Watching TED Talks is a popular pastime at CN&CO. We visit TED.com regularly to clear our heads, have a laugh or get inspired. TED Talks open our minds, spark new ways of thinking and can lead to some very interesting conversations. Each week we pick a favourite and publish it on a Tuesday, because we like how “TED Talk Tuesday” sounds. This week’s talk was posted by CN&CO digital guru Lethabo-Thabo Royds. Here’s why she chose it: it is about a person who, despite very challenging circumstances, found a way to build a better life and is now helping others do the same. Also, this person taught himself how to read and write at the age of 20.

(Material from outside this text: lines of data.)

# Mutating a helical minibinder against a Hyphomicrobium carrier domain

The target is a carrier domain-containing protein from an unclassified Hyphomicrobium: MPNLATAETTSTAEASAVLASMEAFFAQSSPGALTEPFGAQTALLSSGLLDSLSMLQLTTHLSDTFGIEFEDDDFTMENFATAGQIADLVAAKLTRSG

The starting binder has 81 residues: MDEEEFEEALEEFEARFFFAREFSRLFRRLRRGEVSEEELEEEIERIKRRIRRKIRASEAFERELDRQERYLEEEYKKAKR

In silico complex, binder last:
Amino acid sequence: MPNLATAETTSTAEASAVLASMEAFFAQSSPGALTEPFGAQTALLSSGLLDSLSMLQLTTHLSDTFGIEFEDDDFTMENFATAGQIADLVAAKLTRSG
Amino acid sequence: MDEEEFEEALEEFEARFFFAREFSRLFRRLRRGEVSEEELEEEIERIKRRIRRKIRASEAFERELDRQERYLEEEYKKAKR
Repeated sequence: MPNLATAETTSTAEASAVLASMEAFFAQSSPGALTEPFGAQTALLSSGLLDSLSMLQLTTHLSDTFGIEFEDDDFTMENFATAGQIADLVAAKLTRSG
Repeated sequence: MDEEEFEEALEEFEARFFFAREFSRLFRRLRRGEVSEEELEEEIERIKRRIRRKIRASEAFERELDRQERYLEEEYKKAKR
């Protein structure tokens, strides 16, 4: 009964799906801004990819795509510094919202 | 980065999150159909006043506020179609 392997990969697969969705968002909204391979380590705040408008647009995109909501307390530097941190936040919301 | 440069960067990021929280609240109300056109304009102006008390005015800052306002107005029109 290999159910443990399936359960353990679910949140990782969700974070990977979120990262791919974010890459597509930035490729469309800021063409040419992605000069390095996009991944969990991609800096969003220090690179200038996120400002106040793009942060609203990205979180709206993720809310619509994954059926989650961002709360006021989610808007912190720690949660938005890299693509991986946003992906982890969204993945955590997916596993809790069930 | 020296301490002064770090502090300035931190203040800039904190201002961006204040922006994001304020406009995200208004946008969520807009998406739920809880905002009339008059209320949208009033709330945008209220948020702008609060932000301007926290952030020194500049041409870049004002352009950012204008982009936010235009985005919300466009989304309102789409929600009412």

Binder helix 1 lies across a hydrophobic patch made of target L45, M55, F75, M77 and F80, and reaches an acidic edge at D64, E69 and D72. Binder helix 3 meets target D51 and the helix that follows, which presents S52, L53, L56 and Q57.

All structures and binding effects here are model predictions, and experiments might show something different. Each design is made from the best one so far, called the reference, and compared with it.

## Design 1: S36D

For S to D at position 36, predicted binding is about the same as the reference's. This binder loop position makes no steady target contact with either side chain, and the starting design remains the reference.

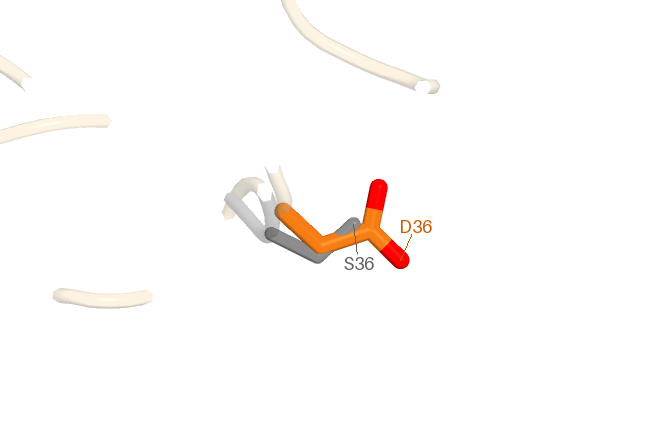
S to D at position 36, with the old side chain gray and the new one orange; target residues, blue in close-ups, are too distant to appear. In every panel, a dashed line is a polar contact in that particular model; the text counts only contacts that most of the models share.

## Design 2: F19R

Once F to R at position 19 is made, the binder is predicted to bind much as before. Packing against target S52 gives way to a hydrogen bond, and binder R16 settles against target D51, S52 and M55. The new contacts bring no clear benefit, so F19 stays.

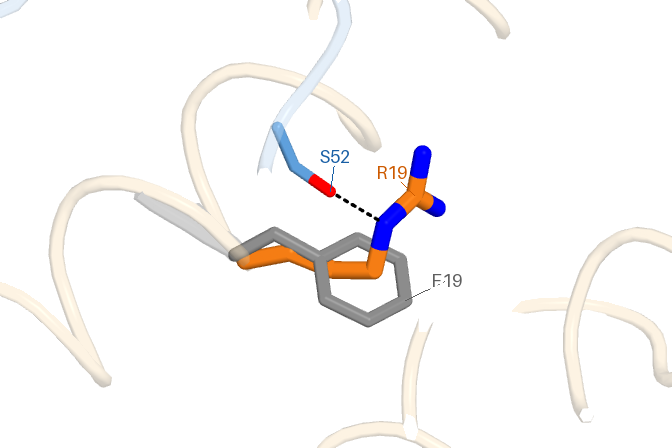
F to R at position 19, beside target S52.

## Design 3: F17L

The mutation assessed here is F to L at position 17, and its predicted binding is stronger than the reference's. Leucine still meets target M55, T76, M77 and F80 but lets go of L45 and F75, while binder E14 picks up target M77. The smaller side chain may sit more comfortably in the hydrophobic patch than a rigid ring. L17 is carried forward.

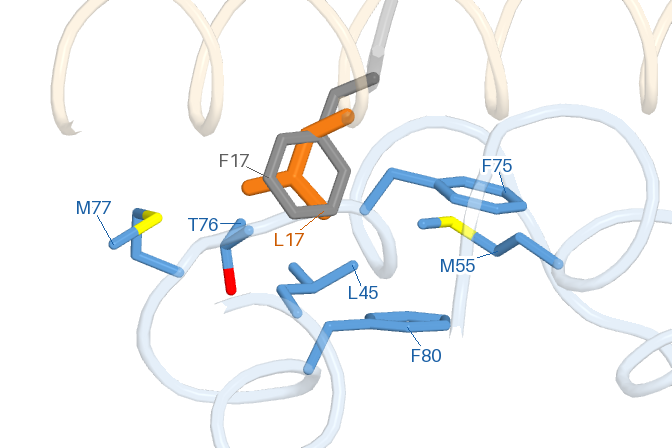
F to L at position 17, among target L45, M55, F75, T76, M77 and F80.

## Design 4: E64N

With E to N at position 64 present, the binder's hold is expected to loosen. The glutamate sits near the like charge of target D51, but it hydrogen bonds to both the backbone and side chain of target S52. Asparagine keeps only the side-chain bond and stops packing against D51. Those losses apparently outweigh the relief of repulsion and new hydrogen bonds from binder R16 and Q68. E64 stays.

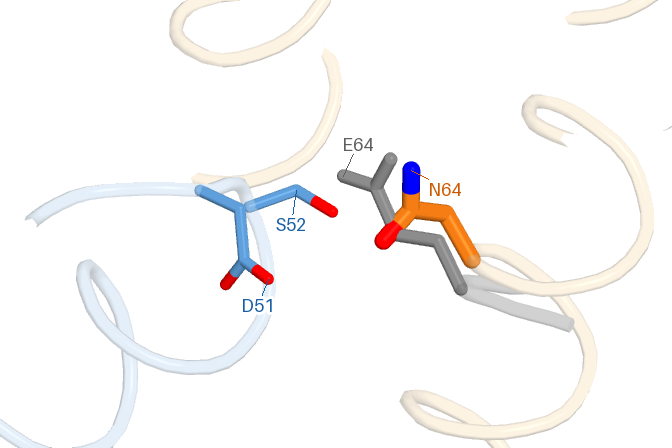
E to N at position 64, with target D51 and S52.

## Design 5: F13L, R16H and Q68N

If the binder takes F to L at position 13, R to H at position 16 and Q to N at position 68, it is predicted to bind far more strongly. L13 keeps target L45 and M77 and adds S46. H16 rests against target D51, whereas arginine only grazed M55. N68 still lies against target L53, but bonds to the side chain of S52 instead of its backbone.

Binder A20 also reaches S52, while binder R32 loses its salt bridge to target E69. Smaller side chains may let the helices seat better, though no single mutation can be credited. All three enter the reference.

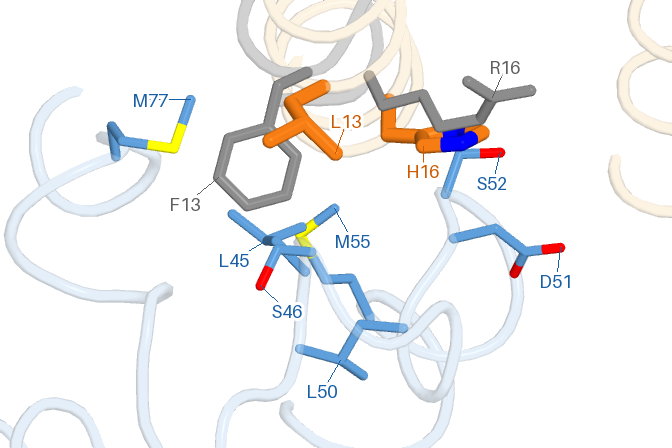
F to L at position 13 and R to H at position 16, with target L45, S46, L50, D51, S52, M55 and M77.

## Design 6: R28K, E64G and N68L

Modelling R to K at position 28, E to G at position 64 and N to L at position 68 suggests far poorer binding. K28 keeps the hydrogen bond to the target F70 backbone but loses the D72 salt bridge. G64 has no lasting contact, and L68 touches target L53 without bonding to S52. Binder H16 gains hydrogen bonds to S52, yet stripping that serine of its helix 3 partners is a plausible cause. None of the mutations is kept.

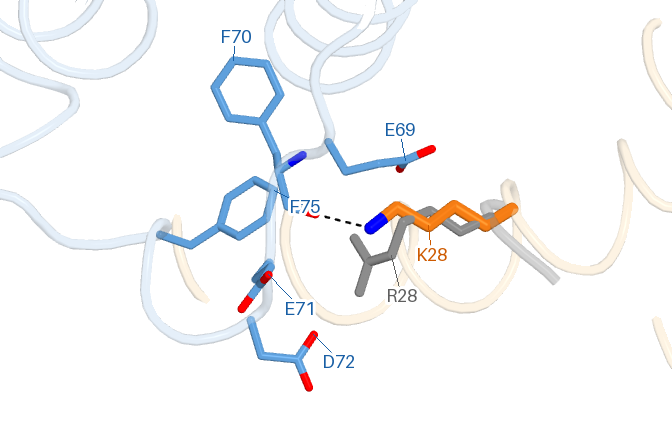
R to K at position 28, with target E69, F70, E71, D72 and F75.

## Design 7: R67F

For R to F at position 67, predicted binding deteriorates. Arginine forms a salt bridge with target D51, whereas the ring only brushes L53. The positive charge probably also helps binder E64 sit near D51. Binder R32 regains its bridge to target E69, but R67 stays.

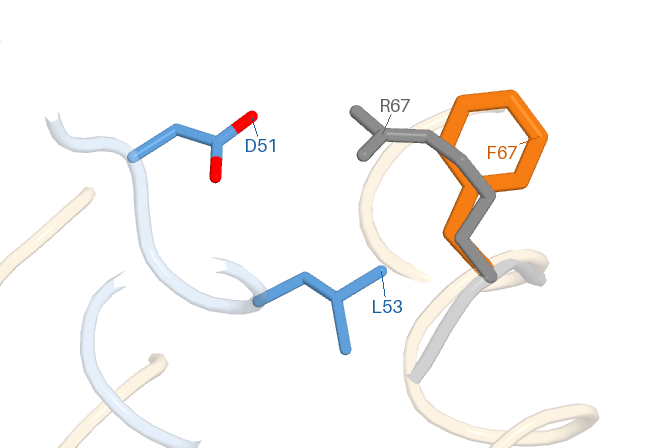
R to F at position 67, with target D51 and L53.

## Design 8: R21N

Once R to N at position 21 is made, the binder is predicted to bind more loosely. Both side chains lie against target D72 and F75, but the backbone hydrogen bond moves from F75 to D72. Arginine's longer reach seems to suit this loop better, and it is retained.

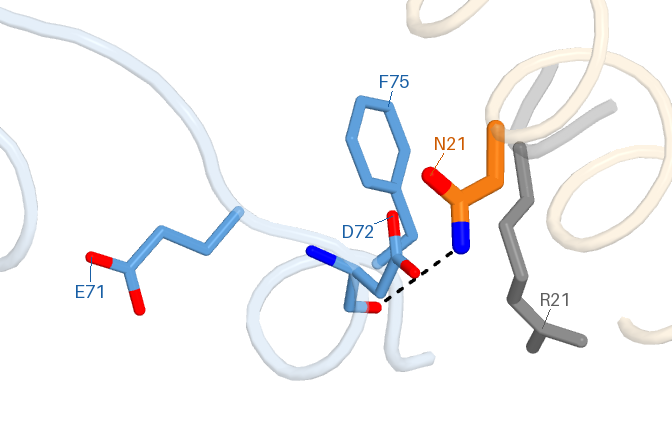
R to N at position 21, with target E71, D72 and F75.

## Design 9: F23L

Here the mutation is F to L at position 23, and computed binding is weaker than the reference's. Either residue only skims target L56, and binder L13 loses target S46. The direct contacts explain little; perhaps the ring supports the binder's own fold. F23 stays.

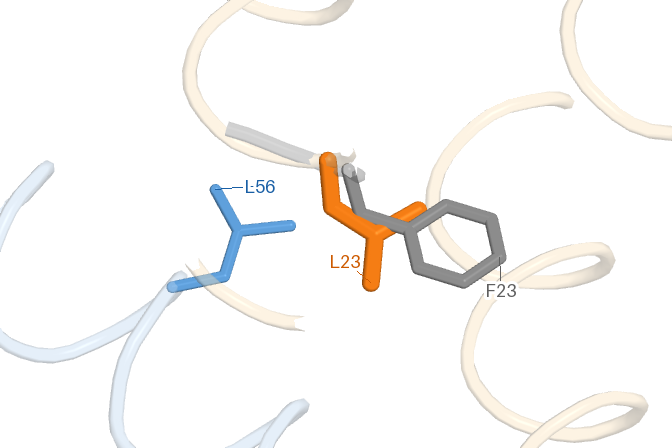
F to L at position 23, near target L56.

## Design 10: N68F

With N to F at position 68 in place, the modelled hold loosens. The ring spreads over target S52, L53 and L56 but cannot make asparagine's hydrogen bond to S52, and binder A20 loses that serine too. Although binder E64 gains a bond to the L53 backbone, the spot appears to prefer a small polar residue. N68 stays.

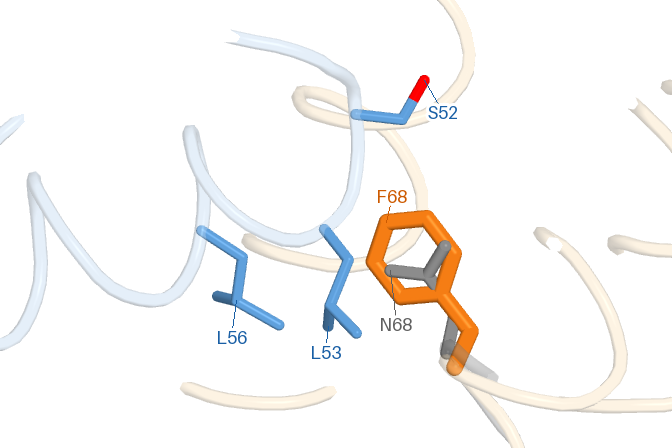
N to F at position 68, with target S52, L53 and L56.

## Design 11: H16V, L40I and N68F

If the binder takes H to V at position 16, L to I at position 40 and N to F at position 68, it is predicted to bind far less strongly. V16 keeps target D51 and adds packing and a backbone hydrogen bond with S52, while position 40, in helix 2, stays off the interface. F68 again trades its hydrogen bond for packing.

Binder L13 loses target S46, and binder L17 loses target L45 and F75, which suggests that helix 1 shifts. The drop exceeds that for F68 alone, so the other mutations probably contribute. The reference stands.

This is a TED Talk that I discovered a few years ago but it sits on the list of my favourite TED Talks of all time. It is by a man nicknamed “Wall Street” because of his savvy on the stock market. Curtis “Wall Street” Carroll shares his experiences and how he is helping to change the lives of others in this true, funny, and informative TED Talk.

Carroll had a difficult childhood and at 20 years old, while in prison, he taught himself to read and write. “I was receiving the greatest gift I’d ever dreamed of,” he says about learning to read and write.

In the talk he shares some statistics on the financial status of most Americans, and some interesting calculations on how much incarcerated individuals can make a year. Carroll has built “a curriculum that teaches incarcerated individuals how to manage money through prison employment,” which would help when they re-enter society, he describes. This is his cure to financial illiteracy, he says.

“Financial illiteracy is a disease that has crippled minorities in the lower classes of our society from generation to generation and we should be furious about that,” he says.

One of my favourite things that he says in this talk is this:

“This idea that only professionals can invest in managed money is absolutely ridiculous and whoever told you that is lying.” He says a professional is someone “that knows his craft better than most and who knows how much money you need, have, or want better than you…which means you are the professional.”

In just 11 minutes he addresses issues of education, poverty, financial literacy, the prison system in the USA, and he shares hope for the future.

His advice is relevant for all of us; all of us should know how to manage our money appropriately so that we don’t live from pay check to pay check.

“Financial literacy is not a skill, it’s a lifestyle. Financial stability is a by-product of a proper lifestyle.” This is so true. We need to live a lifestyle in which we are financially literate and financially stable. This also resonates with the work our partner EasyEquities is doing; making the stock exchange accessible to all of us.